Chansonabend: Duo Pfeffer und Likör begeisterte das Gilserberger Hochland

Einblicke in die Frauenseele

Musik und Schauspielerei: Claire Raiber (links) und Kristin de Oliveira hießen das Publikum in ihrem Salon der 1920er-Jahre willkommen. Foto: Mühling

Gilserberg. Erwartungsvoll versammelten sich am Samstagabend 150 Gäste im ausverkauften Saal des Landgasthofes Steller in Gilserberg zu einem Chansonabend der besonderen Art. Und sie wurden nicht enttäuscht.

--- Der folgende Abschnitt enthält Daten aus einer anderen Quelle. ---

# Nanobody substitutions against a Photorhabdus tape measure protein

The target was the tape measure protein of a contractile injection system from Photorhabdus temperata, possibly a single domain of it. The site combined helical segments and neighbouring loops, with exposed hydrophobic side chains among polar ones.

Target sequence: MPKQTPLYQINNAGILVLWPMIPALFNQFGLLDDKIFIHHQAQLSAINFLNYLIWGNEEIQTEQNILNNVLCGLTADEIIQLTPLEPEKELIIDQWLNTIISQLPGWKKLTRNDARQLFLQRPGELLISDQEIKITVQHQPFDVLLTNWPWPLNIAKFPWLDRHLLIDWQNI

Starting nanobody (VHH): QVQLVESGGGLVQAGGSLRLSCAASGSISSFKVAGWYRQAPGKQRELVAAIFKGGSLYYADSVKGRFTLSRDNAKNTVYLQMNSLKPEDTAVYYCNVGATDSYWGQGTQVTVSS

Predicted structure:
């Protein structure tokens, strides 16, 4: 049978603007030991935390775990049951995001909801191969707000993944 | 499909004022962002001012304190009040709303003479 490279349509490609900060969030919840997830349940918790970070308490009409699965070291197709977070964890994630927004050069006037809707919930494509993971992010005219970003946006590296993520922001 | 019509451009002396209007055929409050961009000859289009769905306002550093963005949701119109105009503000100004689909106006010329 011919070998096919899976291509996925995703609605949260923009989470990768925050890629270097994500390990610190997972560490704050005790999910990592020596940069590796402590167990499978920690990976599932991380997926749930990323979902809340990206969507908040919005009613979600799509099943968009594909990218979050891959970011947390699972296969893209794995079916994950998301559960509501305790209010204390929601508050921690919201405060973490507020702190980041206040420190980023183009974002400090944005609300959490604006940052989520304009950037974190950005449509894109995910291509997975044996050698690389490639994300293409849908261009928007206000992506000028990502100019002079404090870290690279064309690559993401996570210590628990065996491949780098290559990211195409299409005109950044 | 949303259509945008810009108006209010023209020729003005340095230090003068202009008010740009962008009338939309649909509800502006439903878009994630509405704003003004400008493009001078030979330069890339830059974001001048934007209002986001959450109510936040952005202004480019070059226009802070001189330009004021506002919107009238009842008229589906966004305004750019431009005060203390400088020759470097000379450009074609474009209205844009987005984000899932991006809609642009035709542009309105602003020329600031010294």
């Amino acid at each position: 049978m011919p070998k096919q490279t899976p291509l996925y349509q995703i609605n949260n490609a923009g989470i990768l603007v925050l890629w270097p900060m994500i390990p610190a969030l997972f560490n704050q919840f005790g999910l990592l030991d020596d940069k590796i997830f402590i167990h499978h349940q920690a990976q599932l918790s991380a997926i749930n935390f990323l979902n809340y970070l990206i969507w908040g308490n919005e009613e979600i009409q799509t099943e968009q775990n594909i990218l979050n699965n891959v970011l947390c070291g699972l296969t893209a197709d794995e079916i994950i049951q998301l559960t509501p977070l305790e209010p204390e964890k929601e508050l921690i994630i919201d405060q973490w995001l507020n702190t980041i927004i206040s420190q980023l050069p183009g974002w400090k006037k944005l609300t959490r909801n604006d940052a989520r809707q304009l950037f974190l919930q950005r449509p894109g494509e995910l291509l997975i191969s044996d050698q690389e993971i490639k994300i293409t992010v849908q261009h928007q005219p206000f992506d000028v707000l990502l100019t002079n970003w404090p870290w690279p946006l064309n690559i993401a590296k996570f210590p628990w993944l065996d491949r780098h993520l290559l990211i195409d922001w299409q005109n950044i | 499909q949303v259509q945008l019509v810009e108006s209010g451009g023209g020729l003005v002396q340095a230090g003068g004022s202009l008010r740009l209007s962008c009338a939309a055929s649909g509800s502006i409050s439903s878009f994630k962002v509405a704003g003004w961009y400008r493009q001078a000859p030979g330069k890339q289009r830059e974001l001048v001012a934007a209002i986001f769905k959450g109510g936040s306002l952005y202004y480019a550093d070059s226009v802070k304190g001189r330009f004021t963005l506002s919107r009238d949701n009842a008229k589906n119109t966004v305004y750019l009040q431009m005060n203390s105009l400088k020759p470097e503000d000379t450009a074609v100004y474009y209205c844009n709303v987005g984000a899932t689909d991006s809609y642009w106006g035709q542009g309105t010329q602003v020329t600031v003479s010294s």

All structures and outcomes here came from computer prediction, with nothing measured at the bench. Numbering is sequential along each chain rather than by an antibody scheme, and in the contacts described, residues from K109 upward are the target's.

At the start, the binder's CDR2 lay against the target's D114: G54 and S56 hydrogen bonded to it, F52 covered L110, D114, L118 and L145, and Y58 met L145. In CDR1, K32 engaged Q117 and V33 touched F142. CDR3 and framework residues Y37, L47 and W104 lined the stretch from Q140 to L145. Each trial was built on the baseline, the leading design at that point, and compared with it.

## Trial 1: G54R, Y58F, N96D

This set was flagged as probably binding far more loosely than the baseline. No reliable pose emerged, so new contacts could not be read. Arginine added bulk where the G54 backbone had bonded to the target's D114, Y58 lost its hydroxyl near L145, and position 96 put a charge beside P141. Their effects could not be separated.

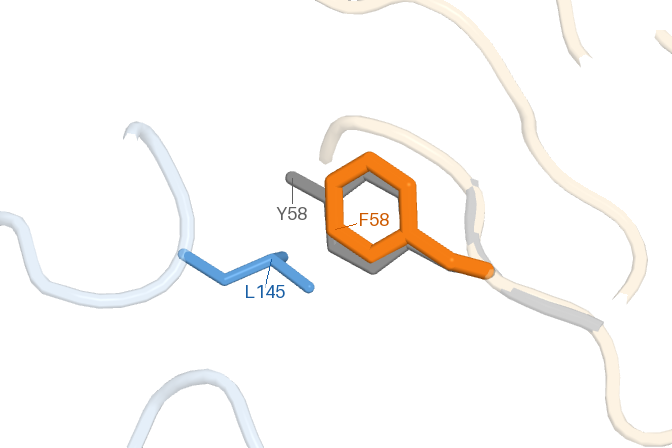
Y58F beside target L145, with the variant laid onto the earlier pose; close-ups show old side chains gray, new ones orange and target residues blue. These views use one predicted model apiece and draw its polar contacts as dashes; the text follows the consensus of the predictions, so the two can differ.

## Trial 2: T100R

Die beiden Musikerinnen Kristin de Oliveira und Claire Raiber entführten auf unterhaltsame Weise ihr Publikum in das Berlin der 1920er- Jahre. Manchmal kokett, manchmal bierernst und manchmal auch mit leisen Tönen erzählten sie kleine Geschichten über mondäne Damen, sinnierten über die Beziehung zwischen Mann und Frau und berichteten über die Erlebnisse einer Barfrau.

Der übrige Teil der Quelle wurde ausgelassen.